Repeat the listing exactly, minus the pictures.

Data records
────────

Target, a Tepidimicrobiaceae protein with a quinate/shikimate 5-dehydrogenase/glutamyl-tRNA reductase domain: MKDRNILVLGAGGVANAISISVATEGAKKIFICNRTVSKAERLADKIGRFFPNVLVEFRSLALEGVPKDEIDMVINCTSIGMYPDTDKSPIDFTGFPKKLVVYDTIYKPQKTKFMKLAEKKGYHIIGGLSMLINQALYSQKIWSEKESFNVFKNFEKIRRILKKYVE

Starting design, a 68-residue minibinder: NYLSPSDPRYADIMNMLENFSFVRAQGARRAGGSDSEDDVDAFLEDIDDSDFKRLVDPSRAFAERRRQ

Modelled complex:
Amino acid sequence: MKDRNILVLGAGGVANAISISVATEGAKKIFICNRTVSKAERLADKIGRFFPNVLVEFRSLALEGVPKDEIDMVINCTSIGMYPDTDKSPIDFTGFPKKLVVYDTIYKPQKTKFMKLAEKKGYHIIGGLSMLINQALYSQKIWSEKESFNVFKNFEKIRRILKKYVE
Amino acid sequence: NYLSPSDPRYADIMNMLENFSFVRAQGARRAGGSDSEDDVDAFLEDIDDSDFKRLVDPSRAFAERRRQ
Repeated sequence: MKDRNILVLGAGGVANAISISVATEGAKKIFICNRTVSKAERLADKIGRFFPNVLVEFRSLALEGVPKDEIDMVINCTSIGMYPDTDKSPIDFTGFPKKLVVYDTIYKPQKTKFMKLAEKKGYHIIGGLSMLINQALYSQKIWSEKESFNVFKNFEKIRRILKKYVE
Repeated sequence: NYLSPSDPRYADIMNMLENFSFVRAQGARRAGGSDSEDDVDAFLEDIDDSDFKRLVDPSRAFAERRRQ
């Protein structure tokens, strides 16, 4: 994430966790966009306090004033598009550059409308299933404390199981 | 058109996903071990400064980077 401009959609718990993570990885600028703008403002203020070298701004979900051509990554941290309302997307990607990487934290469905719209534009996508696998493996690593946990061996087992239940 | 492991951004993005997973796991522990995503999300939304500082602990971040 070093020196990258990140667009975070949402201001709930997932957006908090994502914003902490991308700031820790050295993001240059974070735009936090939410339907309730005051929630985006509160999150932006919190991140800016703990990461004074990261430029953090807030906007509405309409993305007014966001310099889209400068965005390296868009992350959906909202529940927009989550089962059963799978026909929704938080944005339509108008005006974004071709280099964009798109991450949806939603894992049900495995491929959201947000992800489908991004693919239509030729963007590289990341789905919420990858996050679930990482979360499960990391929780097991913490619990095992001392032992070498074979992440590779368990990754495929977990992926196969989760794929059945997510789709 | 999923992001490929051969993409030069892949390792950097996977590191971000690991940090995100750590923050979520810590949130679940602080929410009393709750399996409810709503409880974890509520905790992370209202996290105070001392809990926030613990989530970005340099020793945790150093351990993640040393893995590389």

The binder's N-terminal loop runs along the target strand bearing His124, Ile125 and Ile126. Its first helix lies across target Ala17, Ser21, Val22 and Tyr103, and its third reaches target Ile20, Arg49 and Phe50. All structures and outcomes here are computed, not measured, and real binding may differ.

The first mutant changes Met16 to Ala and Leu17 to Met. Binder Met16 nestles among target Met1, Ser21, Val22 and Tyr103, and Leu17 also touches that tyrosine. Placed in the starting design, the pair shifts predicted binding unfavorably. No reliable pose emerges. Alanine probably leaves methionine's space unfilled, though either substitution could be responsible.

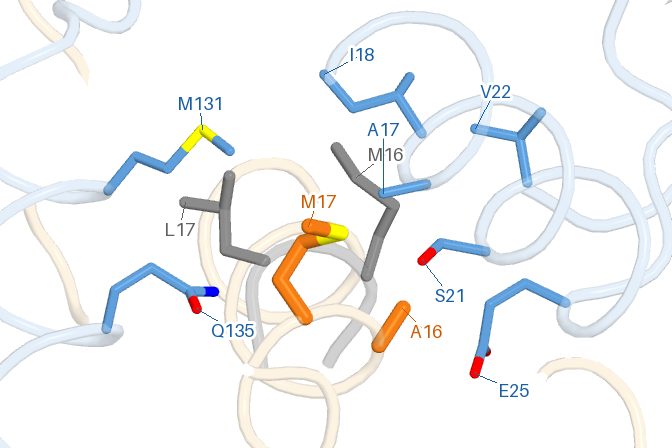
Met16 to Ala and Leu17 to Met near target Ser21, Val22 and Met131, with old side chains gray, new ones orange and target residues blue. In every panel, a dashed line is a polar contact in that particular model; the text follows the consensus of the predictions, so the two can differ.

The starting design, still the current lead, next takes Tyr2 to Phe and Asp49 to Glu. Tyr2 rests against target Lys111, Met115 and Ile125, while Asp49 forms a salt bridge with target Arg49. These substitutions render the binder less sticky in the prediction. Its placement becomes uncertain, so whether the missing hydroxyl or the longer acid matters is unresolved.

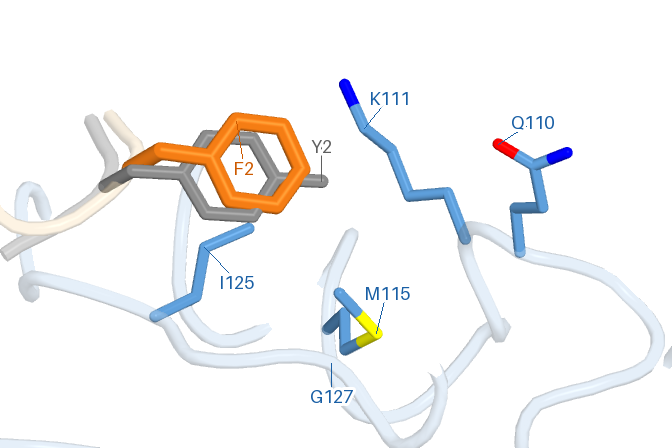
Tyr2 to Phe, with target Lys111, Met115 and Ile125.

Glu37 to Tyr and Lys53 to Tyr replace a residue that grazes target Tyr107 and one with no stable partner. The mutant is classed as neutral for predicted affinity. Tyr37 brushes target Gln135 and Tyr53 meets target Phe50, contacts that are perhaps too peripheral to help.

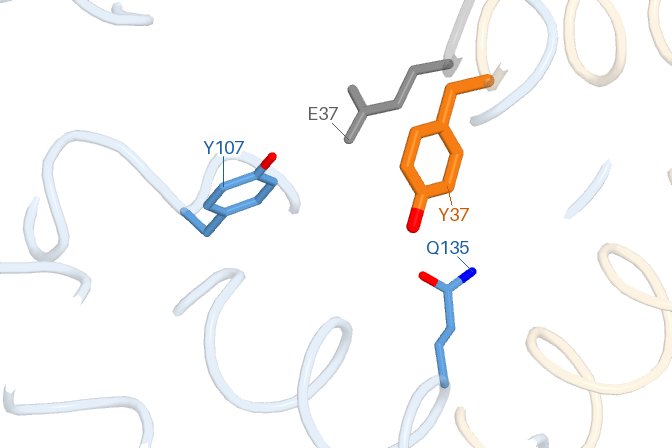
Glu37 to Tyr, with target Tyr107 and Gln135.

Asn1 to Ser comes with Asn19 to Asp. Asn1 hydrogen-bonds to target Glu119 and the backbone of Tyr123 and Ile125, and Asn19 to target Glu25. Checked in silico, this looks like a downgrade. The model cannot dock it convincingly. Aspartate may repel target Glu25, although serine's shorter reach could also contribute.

────────

Written answer
Target, a Tepidimicrobiaceae protein with a quinate/shikimate 5-dehydrogenase/glutamyl-tRNA reductase domain: MKDRNILVLGAGGVANAISISVATEGAKKIFICNRTVSKAERLADKIGRFFPNVLVEFRSLALEGVPKDEIDMVINCTSIGMYPDTDKSPIDFTGFPKKLVVYDTIYKPQKTKFMKLAEKKGYHIIGGLSMLINQALYSQKIWSEKESFNVFKNFEKIRRILKKYVE

Starting design, a 68-residue minibinder: NYLSPSDPRYADIMNMLENFSFVRAQGARRAGGSDSEDDVDAFLEDIDDSDFKRLVDPSRAFAERRRQ

Modelled complex:
Amino acid sequence: MKDRNILVLGAGGVANAISISVATEGAKKIFICNRTVSKAERLADKIGRFFPNVLVEFRSLALEGVPKDEIDMVINCTSIGMYPDTDKSPIDFTGFPKKLVVYDTIYKPQKTKFMKLAEKKGYHIIGGLSMLINQALYSQKIWSEKESFNVFKNFEKIRRILKKYVE
Amino acid sequence: NYLSPSDPRYADIMNMLENFSFVRAQGARRAGGSDSEDDVDAFLEDIDDSDFKRLVDPSRAFAERRRQ
Repeated sequence: MKDRNILVLGAGGVANAISISVATEGAKKIFICNRTVSKAERLADKIGRFFPNVLVEFRSLALEGVPKDEIDMVINCTSIGMYPDTDKSPIDFTGFPKKLVVYDTIYKPQKTKFMKLAEKKGYHIIGGLSMLINQALYSQKIWSEKESFNVFKNFEKIRRILKKYVE
Repeated sequence: NYLSPSDPRYADIMNMLENFSFVRAQGARRAGGSDSEDDVDAFLEDIDDSDFKRLVDPSRAFAERRRQ
């Protein structure tokens, strides 16, 4: 994430966790966009306090004033598009550059409308299933404390199981 | 058109996903071990400064980077 401009959609718990993570990885600028703008403002203020070298701004979900051509990554941290309302997307990607990487934290469905719209534009996508696998493996690593946990061996087992239940 | 492991951004993005997973796991522990995503999300939304500082602990971040 070093020196990258990140667009975070949402201001709930997932957006908090994502914003902490991308700031820790050295993001240059974070735009936090939410339907309730005051929630985006509160999150932006919190991140800016703990990461004074990261430029953090807030906007509405309409993305007014966001310099889209400068965005390296868009992350959906909202529940927009989550089962059963799978026909929704938080944005339509108008005006974004071709280099964009798109991450949806939603894992049900495995491929959201947000992800489908991004693919239509030729963007590289990341789905919420990858996050679930990482979360499960990391929780097991913490619990095992001392032992070498074979992440590779368990990754495929977990992926196969989760794929059945997510789709 | 999923992001490929051969993409030069892949390792950097996977590191971000690991940090995100750590923050979520810590949130679940602080929410009393709750399996409810709503409880974890509520905790992370209202996290105070001392809990926030613990989530970005340099020793945790150093351990993640040393893995590389």

The binder's N-terminal loop runs along the target strand bearing His124, Ile125 and Ile126. Its first helix lies across target Ala17, Ser21, Val22 and Tyr103, and its third reaches target Ile20, Arg49 and Phe50. All structures and outcomes here are computed, not measured, and real binding may differ.

The first mutant changes Met16 to Ala and Leu17 to Met. Binder Met16 nestles among target Met1, Ser21, Val22 and Tyr103, and Leu17 also touches that tyrosine. Placed in the starting design, the pair shifts predicted binding unfavorably. No reliable pose emerges. Alanine probably leaves methionine's space unfilled, though either substitution could be responsible.

Met16 to Ala and Leu17 to Met near target Ser21, Val22 and Met131, with old side chains gray, new ones orange and target residues blue. In every panel, a dashed line is a polar contact in that particular model; the text follows the consensus of the predictions, so the two can differ.

The starting design, still the current lead, next takes Tyr2 to Phe and Asp49 to Glu. Tyr2 rests against target Lys111, Met115 and Ile125, while Asp49 forms a salt bridge with target Arg49. These substitutions render the binder less sticky in the prediction. Its placement becomes uncertain, so whether the missing hydroxyl or the longer acid matters is unresolved.

Tyr2 to Phe, with target Lys111, Met115 and Ile125.

Glu37 to Tyr and Lys53 to Tyr replace a residue that grazes target Tyr107 and one with no stable partner. The mutant is classed as neutral for predicted affinity. Tyr37 brushes target Gln135 and Tyr53 meets target Phe50, contacts that are perhaps too peripheral to help.

Glu37 to Tyr, with target Tyr107 and Gln135.

Asn1 to Ser comes with Asn19 to Asp. Asn1 hydrogen-bonds to target Glu119 and the backbone of Tyr123 and Ile125, and Asn19 to target Glu25. Checked in silico, this looks like a downgrade. The model cannot dock it convincingly. Aspartate may repel target Glu25, although serine's shorter reach could also contribute.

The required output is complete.